• [Provided records]

________________

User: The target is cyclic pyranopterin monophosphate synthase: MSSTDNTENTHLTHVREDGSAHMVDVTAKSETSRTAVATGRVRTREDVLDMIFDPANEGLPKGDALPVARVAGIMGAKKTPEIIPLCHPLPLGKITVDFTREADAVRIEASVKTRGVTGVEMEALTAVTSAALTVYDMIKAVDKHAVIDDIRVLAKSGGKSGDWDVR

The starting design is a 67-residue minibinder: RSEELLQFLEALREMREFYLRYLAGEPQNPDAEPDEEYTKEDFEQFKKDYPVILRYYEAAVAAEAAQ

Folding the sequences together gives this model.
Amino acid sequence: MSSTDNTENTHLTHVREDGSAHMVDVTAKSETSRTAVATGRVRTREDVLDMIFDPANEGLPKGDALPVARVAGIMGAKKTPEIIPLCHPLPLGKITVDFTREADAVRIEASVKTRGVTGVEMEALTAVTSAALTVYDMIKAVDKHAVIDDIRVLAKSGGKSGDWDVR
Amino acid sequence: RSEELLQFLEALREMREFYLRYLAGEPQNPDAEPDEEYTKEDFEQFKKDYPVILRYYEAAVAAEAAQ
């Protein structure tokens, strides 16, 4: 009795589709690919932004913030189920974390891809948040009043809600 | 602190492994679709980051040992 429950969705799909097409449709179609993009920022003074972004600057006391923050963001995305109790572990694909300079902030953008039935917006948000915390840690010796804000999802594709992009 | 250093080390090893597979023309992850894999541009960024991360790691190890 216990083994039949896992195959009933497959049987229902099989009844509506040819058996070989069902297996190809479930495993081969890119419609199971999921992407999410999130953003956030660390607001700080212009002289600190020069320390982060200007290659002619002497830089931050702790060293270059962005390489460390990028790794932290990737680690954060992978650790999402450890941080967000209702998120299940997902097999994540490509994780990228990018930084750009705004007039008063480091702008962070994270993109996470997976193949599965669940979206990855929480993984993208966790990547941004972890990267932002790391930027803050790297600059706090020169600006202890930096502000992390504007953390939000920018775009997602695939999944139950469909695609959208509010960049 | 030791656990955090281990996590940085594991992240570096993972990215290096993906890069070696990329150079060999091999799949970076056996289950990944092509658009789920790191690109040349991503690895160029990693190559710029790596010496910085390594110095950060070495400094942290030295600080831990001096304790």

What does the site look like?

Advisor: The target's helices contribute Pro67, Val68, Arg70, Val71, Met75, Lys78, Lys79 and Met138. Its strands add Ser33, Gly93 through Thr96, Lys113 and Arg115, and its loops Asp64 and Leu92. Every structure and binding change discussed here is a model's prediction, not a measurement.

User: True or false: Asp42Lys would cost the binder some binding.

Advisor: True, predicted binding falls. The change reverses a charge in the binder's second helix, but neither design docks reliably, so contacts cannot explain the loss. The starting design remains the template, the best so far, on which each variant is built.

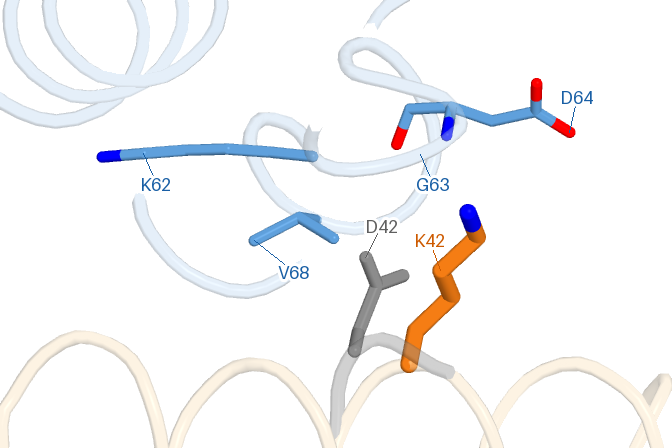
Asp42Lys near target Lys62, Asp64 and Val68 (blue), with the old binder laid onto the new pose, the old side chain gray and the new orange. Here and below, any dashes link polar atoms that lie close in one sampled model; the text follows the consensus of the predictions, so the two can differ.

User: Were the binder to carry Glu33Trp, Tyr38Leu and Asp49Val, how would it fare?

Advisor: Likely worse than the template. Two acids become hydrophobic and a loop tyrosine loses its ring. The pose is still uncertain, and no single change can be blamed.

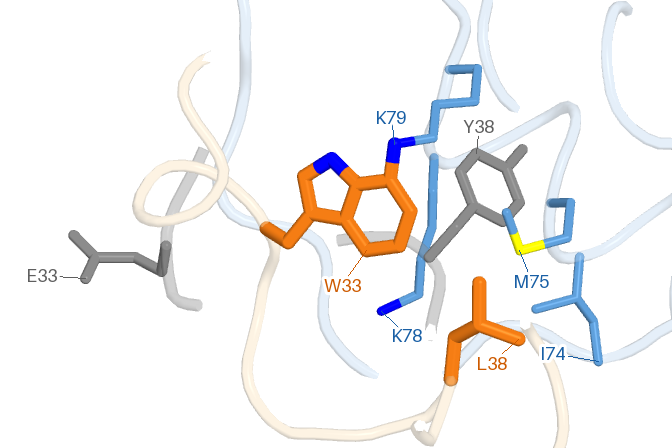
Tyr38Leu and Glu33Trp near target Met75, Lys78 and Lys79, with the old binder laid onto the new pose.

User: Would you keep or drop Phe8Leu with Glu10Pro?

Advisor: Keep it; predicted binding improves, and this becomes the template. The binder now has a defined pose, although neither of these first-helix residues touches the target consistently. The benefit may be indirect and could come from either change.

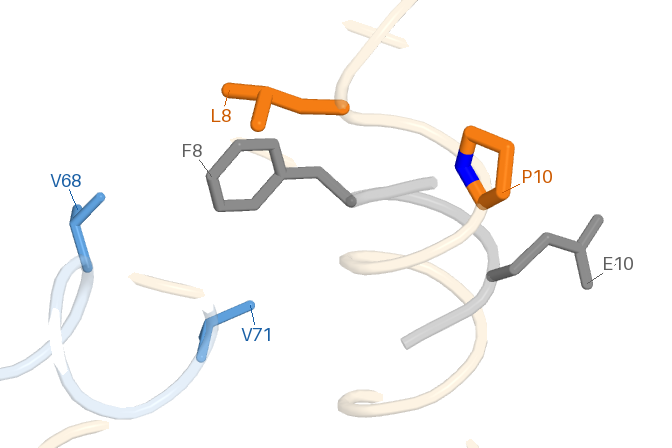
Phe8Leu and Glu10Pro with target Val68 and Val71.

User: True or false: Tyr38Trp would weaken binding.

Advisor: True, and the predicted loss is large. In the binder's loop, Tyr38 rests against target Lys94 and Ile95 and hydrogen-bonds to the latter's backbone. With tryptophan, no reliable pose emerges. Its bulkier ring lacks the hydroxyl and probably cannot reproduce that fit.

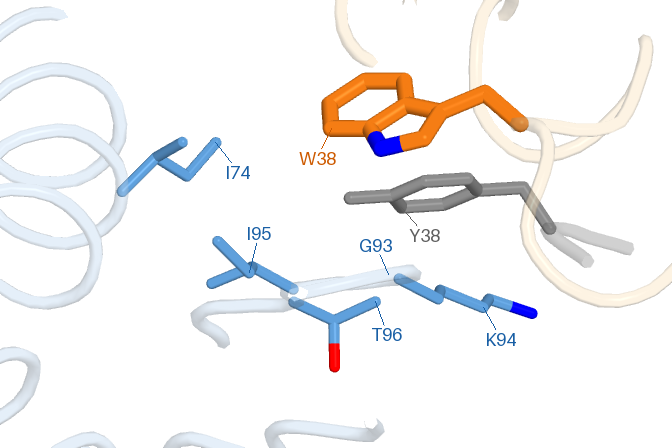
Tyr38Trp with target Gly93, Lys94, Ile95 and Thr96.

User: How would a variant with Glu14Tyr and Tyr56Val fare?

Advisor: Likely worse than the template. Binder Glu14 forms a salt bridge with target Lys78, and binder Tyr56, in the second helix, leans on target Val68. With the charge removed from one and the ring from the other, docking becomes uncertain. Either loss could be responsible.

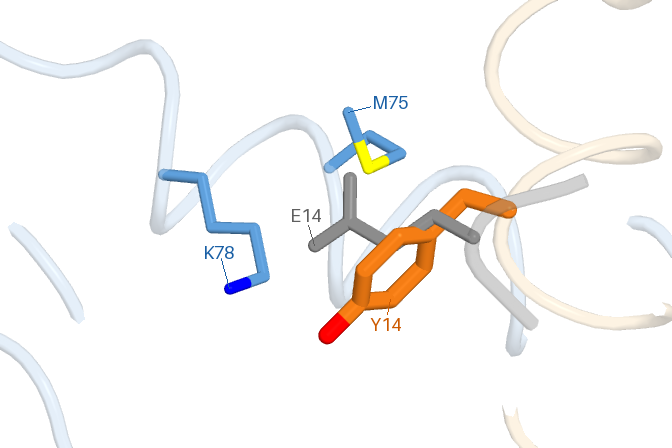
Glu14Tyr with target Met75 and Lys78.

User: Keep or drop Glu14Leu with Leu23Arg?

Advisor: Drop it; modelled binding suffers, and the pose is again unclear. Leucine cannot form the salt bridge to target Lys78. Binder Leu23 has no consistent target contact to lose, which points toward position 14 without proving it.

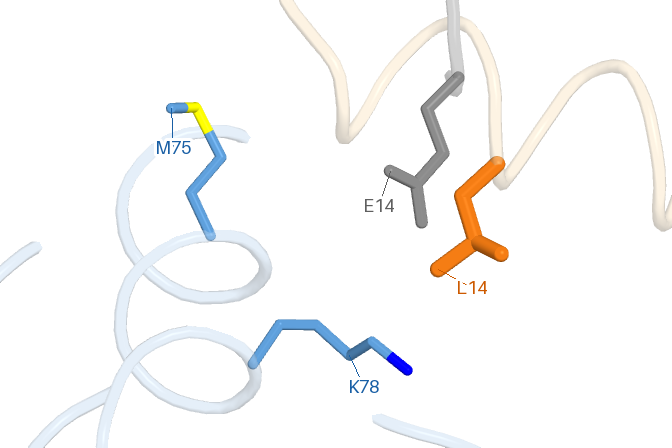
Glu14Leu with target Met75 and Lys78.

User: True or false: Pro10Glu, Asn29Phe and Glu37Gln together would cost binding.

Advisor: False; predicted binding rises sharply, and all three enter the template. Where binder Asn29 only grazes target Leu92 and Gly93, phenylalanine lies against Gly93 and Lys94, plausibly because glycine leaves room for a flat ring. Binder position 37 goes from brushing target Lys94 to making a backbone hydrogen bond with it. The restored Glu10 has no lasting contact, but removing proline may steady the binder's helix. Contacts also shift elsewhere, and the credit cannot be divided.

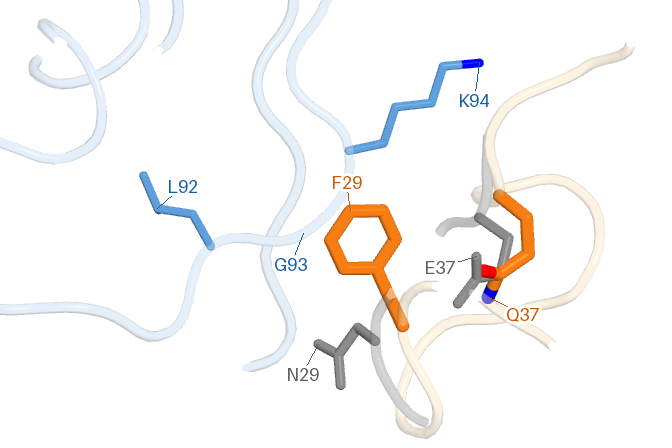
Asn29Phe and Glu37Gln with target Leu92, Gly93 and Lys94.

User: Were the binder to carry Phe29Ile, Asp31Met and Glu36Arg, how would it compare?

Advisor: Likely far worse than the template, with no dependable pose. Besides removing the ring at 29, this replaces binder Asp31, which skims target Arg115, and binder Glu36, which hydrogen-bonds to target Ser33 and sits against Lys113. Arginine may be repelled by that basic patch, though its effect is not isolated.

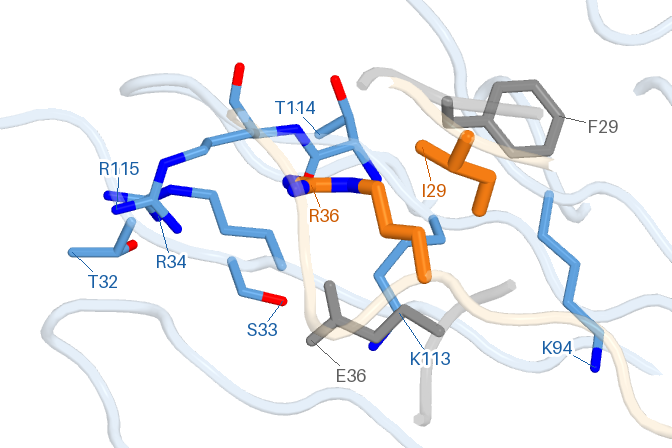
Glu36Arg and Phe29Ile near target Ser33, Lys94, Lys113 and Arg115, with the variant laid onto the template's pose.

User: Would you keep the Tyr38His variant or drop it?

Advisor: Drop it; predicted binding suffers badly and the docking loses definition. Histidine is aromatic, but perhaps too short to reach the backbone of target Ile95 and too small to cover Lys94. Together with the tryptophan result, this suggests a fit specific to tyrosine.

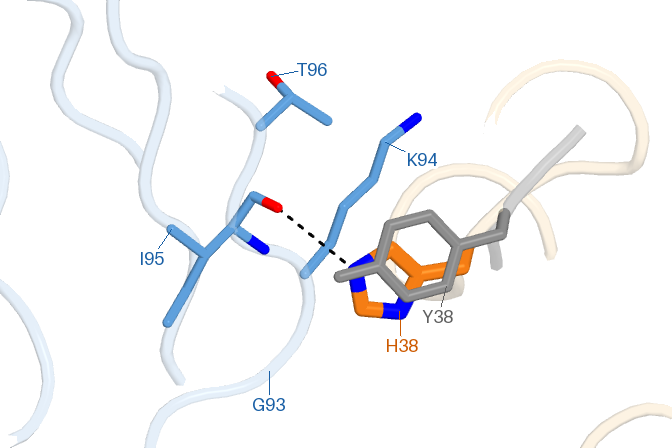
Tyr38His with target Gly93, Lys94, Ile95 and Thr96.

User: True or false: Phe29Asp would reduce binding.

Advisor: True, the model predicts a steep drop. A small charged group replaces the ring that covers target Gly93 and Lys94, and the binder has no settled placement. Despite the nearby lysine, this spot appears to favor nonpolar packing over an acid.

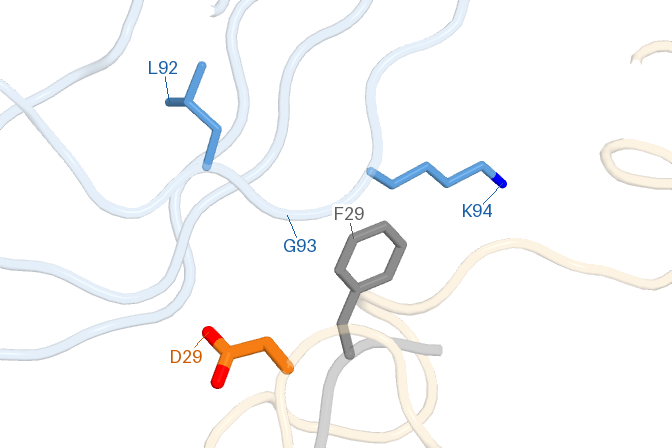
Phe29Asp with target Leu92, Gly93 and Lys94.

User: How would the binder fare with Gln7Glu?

________________

What you output must match the lines from the beginning of the material through the line with "What does the site look like?" exactly, both ends included.

User: The target is cyclic pyranopterin monophosphate synthase: MSSTDNTENTHLTHVREDGSAHMVDVTAKSETSRTAVATGRVRTREDVLDMIFDPANEGLPKGDALPVARVAGIMGAKKTPEIIPLCHPLPLGKITVDFTREADAVRIEASVKTRGVTGVEMEALTAVTSAALTVYDMIKAVDKHAVIDDIRVLAKSGGKSGDWDVR

The starting design is a 67-residue minibinder: RSEELLQFLEALREMREFYLRYLAGEPQNPDAEPDEEYTKEDFEQFKKDYPVILRYYEAAVAAEAAQ

Folding the sequences together gives this model.
Amino acid sequence: MSSTDNTENTHLTHVREDGSAHMVDVTAKSETSRTAVATGRVRTREDVLDMIFDPANEGLPKGDALPVARVAGIMGAKKTPEIIPLCHPLPLGKITVDFTREADAVRIEASVKTRGVTGVEMEALTAVTSAALTVYDMIKAVDKHAVIDDIRVLAKSGGKSGDWDVR
Amino acid sequence: RSEELLQFLEALREMREFYLRYLAGEPQNPDAEPDEEYTKEDFEQFKKDYPVILRYYEAAVAAEAAQ
């Protein structure tokens, strides 16, 4: 009795589709690919932004913030189920974390891809948040009043809600 | 602190492994679709980051040992 429950969705799909097409449709179609993009920022003074972004600057006391923050963001995305109790572990694909300079902030953008039935917006948000915390840690010796804000999802594709992009 | 250093080390090893597979023309992850894999541009960024991360790691190890 216990083994039949896992195959009933497959049987229902099989009844509506040819058996070989069902297996190809479930495993081969890119419609199971999921992407999410999130953003956030660390607001700080212009002289600190020069320390982060200007290659002619002497830089931050702790060293270059962005390489460390990028790794932290990737680690954060992978650790999402450890941080967000209702998120299940997902097999994540490509994780990228990018930084750009705004007039008063480091702008962070994270993109996470997976193949599965669940979206990855929480993984993208966790990547941004972890990267932002790391930027803050790297600059706090020169600006202890930096502000992390504007953390939000920018775009997602695939999944139950469909695609959208509010960049 | 030791656990955090281990996590940085594991992240570096993972990215290096993906890069070696990329150079060999091999799949970076056996289950990944092509658009789920790191690109040349991503690895160029990693190559710029790596010496910085390594110095950060070495400094942290030295600080831990001096304790």

What does the site look like?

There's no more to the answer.